-- What to do --
Look below and pull out each line with the word "model".

-- Data excerpts --
-- Opening Marker --

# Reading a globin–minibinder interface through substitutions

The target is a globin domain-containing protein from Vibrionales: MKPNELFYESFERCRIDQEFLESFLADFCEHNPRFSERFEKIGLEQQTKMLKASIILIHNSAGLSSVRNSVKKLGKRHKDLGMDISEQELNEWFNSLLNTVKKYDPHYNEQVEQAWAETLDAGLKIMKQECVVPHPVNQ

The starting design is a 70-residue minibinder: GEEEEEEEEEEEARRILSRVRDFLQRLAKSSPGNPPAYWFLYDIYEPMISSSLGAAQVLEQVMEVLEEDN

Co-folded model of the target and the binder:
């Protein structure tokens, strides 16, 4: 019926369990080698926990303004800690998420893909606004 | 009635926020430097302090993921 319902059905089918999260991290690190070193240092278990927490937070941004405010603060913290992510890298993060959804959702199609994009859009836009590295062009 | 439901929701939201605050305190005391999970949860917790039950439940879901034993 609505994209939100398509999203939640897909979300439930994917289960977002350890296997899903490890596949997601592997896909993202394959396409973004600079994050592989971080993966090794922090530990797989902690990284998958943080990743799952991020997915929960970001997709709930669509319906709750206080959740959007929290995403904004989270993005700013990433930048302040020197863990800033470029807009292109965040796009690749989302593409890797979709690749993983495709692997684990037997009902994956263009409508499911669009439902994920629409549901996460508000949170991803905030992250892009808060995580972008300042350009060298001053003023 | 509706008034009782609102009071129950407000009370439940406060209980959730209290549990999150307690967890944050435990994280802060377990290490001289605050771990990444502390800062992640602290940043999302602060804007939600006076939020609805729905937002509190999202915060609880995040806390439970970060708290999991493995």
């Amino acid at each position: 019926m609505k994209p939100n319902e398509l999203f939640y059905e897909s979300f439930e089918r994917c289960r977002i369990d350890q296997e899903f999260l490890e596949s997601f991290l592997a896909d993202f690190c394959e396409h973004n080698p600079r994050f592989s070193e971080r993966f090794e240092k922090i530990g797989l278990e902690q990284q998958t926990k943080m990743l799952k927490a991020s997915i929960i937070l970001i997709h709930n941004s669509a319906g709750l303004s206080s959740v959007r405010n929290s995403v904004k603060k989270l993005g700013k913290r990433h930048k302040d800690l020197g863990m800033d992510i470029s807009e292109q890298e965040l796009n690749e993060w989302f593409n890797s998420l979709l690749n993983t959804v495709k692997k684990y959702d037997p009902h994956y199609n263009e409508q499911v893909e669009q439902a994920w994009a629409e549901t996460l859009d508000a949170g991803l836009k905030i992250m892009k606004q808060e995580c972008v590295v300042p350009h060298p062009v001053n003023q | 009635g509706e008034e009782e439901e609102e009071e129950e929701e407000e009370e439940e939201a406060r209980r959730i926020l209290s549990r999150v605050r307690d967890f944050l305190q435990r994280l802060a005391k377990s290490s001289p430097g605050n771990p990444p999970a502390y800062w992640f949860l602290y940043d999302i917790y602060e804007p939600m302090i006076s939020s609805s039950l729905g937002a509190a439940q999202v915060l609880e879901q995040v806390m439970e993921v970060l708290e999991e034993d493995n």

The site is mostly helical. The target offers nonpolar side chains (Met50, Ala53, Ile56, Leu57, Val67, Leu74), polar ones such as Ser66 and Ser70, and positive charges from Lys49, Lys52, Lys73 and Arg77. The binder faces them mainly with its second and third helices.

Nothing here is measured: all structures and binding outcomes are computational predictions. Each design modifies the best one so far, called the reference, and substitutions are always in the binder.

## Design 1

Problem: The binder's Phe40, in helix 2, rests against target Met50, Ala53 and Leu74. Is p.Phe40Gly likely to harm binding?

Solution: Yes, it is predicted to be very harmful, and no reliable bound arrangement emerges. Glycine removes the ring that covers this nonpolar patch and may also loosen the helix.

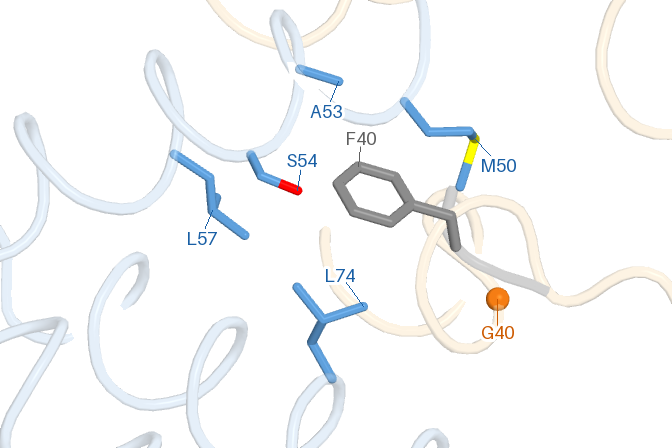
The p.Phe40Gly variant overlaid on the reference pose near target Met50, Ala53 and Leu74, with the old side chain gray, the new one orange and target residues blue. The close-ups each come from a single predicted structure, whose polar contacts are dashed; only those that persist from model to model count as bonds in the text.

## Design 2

-- Closing Marker --

-- Task result --
Co-folded model of the target and the binder:
The p.Phe40Gly variant overlaid on the reference pose near target Met50, Ala53 and Leu74, with the old side chain gray, the new one orange and target residues blue. The close-ups each come from a single predicted structure, whose polar contacts are dashed; only those that persist from model to model count as bonds in the text.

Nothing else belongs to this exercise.